It was late December, and the Clippers had built a healthy first-quarter lead against the Denver Nuggets at Staples Center. Far from the action, in a trailer parked in the unglamorous concrete bunker of the arena's outer ring, Matt Drummond studied a panel of monitors.
"Nice pass," Drummond announced to the production crew working around him.
DeAndre Jordan had drawn his defender toward J.J. Redick and slipped toward the rim. Redick didn't miss him, whipping a one-armed delivery into the paint.
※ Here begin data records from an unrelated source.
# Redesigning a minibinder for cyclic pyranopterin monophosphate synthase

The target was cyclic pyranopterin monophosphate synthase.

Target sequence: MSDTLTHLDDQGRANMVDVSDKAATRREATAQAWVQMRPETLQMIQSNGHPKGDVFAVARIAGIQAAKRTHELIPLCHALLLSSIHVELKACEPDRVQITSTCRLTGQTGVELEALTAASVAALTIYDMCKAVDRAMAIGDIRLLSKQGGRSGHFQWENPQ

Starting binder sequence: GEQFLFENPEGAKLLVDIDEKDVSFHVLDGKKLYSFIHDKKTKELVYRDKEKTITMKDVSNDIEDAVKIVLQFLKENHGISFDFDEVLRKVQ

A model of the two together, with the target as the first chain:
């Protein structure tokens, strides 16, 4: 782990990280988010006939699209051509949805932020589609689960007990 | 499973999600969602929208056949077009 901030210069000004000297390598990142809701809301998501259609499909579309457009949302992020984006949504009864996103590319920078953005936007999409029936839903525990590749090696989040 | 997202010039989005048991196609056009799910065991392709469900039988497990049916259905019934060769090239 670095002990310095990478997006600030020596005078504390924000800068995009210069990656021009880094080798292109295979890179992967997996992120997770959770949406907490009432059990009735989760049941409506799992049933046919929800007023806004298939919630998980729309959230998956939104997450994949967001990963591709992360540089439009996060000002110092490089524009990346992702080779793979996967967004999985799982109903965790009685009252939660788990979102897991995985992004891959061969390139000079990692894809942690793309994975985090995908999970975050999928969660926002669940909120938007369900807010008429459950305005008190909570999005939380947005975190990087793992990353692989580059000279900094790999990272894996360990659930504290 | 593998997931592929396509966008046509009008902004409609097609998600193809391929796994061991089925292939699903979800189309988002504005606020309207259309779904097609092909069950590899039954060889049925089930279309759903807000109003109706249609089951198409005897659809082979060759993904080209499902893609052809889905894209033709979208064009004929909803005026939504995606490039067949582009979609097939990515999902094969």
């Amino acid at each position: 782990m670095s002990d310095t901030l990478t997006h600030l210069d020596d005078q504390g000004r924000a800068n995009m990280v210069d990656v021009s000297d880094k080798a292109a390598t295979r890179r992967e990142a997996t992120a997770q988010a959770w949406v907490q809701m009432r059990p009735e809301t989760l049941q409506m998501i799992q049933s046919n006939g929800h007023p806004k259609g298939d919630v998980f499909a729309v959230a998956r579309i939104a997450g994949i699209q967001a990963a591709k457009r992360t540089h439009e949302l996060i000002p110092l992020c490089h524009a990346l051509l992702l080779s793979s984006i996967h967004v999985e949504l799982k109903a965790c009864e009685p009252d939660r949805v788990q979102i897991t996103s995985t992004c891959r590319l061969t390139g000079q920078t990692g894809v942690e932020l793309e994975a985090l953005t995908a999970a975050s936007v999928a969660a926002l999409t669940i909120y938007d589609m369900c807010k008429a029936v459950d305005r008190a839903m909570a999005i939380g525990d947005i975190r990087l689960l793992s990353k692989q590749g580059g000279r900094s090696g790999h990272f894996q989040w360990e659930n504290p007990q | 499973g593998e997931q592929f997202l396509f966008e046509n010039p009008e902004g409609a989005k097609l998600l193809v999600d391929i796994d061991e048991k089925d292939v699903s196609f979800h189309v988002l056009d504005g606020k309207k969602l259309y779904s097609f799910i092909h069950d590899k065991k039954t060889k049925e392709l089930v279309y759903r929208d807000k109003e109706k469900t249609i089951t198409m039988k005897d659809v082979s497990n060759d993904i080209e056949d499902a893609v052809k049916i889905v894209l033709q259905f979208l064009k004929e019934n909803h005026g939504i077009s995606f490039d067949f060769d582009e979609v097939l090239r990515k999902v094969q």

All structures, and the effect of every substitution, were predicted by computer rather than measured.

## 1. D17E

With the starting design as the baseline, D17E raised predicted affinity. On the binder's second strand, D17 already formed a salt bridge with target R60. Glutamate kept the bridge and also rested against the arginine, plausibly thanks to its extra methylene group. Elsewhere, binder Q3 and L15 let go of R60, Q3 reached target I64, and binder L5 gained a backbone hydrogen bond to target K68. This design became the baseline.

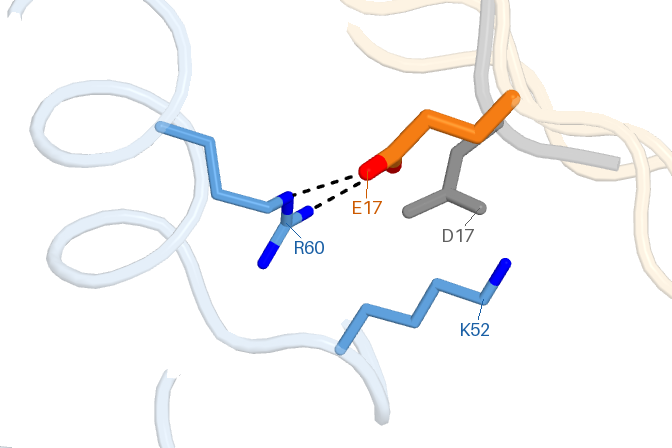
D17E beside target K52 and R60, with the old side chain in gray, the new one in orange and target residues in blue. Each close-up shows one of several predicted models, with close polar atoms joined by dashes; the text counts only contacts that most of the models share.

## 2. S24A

Without a dribble, Jordan turned and dunked with two hands, swinging from the rim like a gymnast preparing for a handstand on the high bar.
"That was a good one," Drummond said into a microphone. "Just hold on to that until we get a stoppage."
If the play was impressive on the grainy screens Drummond was studying, a replay would be even more emphatic in virtual reality.
The NBA catapulted live streaming in virtual reality, or VR, toward the mainstream early in the fall, announcing that Newport Beach-based technology company NextVR would broadcast a live game every Tuesday night during the regular season. It is available to subscribers of NBA League Pass, which, for $200, allows fans to watch any out-of-market regular-season game.
And now, one game a week can be, not just watched, but experienced.
"In some ways, we could still be at a point in time where a lot of people don't yet know that they want this in VR," said David Cramer, NextVR's chief operating officer. "The thing that we've seen is that when people do see it, it just blows away their expectations."